FAQ - Math

# Decoding the Mystery of Solving for X: Moving Beyond "Getting X by Itself

In algebra, one of the most important concepts is solving for an unknown variable, such as x. One common phrase that is often used to describe this process is "getting x by itself." However, this phrase can be misleading for students and does not accurately convey the true objective of solving for x.

The phrase "getting x by itself" implies that the goal is to isolate x on one side of the equation, with no other terms or variables present. While this may be the end result, it does not provide any insight into the actual steps that need to be taken in order to solve for x.

Instead of focusing on "getting x by itself," students should be taught to think about the objective of solving for x in a different way. The true objective is to have the coefficient of x equal to 1 on one side of the equation. This is because when the coefficient of x is 1, it means that we have found the numerical value of x.

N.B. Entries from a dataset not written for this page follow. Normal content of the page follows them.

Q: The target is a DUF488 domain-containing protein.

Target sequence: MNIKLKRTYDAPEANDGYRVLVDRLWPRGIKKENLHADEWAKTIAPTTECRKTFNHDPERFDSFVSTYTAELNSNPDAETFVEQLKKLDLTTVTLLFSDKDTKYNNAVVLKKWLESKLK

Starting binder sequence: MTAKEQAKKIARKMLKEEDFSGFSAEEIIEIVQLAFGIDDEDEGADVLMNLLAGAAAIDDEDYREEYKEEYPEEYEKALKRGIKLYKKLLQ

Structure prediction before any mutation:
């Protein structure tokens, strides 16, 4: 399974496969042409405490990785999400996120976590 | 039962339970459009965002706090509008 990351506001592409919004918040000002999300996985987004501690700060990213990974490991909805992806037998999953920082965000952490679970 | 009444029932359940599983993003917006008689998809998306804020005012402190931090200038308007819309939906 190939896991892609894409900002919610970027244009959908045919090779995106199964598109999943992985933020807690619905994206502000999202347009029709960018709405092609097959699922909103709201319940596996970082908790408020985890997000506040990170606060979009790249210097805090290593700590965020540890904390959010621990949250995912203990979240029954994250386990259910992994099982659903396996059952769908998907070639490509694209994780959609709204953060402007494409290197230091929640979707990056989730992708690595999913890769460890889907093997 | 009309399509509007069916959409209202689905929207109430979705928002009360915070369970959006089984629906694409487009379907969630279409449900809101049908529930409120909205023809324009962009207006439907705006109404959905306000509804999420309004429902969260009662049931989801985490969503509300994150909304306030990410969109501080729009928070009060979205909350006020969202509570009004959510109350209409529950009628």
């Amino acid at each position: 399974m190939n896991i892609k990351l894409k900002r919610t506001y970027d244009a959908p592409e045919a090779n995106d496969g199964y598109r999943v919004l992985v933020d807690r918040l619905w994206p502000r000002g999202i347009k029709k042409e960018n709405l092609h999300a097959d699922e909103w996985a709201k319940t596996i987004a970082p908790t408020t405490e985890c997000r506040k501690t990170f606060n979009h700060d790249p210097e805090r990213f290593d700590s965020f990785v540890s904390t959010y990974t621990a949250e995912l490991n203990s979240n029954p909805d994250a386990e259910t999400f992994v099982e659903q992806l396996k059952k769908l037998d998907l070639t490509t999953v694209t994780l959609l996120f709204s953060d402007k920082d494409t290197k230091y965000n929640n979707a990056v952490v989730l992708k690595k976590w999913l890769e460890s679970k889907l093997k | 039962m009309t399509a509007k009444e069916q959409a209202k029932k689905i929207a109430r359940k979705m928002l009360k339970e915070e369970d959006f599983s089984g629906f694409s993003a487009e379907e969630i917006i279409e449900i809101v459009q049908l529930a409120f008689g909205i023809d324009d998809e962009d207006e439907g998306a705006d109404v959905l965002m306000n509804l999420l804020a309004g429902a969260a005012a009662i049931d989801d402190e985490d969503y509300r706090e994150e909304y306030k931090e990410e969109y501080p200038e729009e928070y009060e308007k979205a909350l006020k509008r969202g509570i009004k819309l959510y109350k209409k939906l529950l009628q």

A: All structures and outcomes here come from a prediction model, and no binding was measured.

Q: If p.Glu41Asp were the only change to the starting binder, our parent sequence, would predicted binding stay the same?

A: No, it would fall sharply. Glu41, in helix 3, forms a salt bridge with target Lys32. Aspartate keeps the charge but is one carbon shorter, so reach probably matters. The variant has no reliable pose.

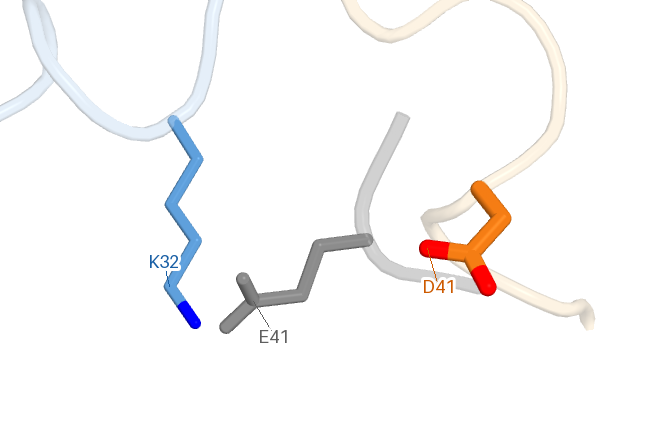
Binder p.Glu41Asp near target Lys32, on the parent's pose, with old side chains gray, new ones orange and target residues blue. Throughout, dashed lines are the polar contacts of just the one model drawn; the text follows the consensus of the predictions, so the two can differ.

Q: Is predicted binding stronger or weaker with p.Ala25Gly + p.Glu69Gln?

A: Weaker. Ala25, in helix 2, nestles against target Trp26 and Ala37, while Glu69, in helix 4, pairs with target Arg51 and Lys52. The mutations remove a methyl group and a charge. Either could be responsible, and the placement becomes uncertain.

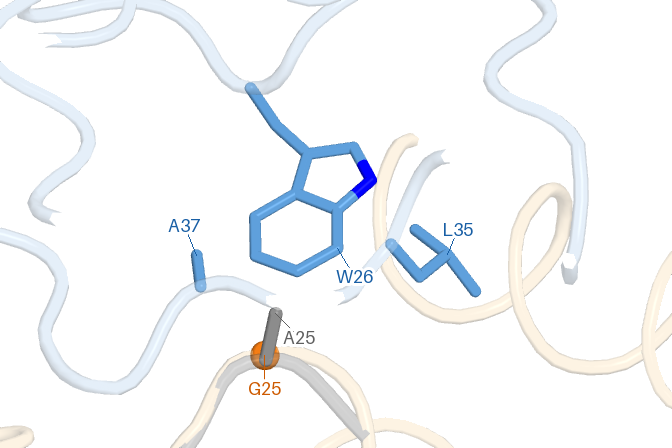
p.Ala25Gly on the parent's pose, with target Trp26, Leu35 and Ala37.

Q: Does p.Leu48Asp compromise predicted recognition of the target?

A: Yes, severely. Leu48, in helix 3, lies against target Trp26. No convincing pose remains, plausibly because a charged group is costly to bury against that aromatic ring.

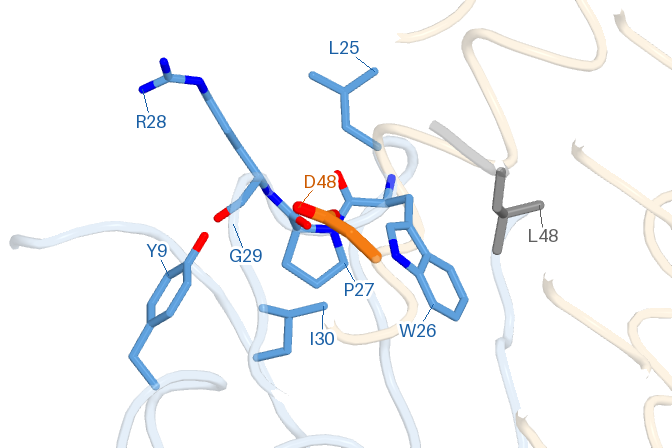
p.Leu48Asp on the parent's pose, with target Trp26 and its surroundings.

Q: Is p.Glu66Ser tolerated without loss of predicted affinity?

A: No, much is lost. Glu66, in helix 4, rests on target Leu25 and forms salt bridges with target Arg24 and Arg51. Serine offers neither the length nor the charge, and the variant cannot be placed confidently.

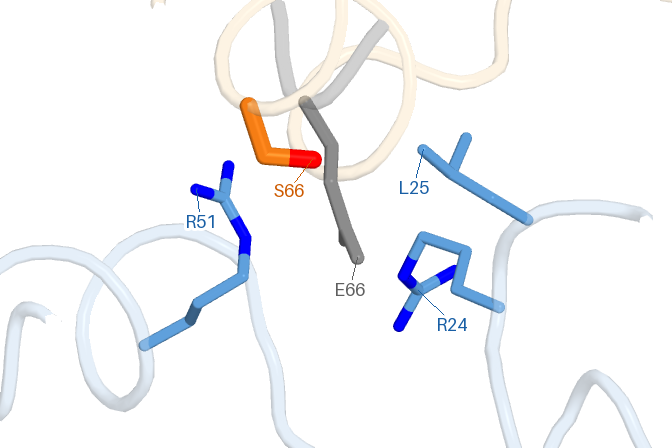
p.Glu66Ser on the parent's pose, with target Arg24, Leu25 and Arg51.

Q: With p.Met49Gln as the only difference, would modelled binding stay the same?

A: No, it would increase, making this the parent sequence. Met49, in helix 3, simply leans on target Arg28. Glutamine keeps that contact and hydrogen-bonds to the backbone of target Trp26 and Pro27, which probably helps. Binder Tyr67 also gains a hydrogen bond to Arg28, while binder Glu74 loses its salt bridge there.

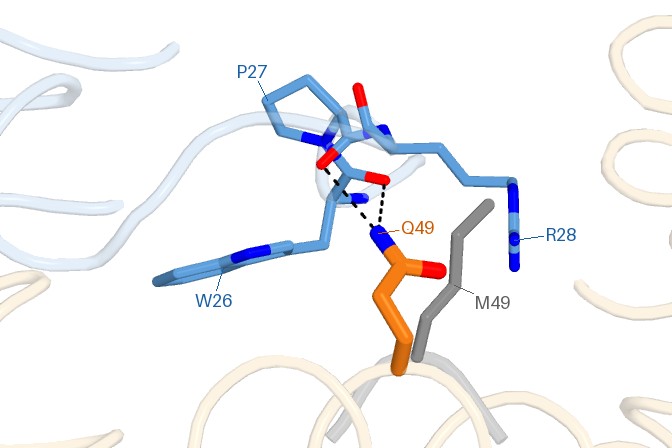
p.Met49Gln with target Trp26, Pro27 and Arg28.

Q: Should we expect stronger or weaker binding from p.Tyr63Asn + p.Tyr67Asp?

For example, let's consider the equation 2x + 3 = 5x - 2. To solve for x, we need to perform mathematical operations on both sides of the equation in order to eliminate any terms that do not involve x. In this case, we would subtract 2x from both sides to get 3 = 3x - 2. Now, the coefficient of x is 1, and we can see that x = 1/3.

By shifting the emphasis from "getting x by itself" to having the coefficient of x equal to 1 on one side of the equation, students will be able to better understand the problem-solving process and the steps needed to solve for x. This approach will help students to focus on the objective of solving for x, rather than getting caught up in the phrase "getting x by itself."

In conclusion, the phrase "getting x by itself" is often used in algebra to describe the process of solving for an unknown variable like x. However, this phrase can be misleading for students and doesn't accurately convey the true objective of solving for x. Instead, students should be taught to focus on the objective of having the coefficient of x equal to 1 on one side of the equation as a problem solving objective. This will help students to better understand the problem-solving process and the steps needed to solve for x.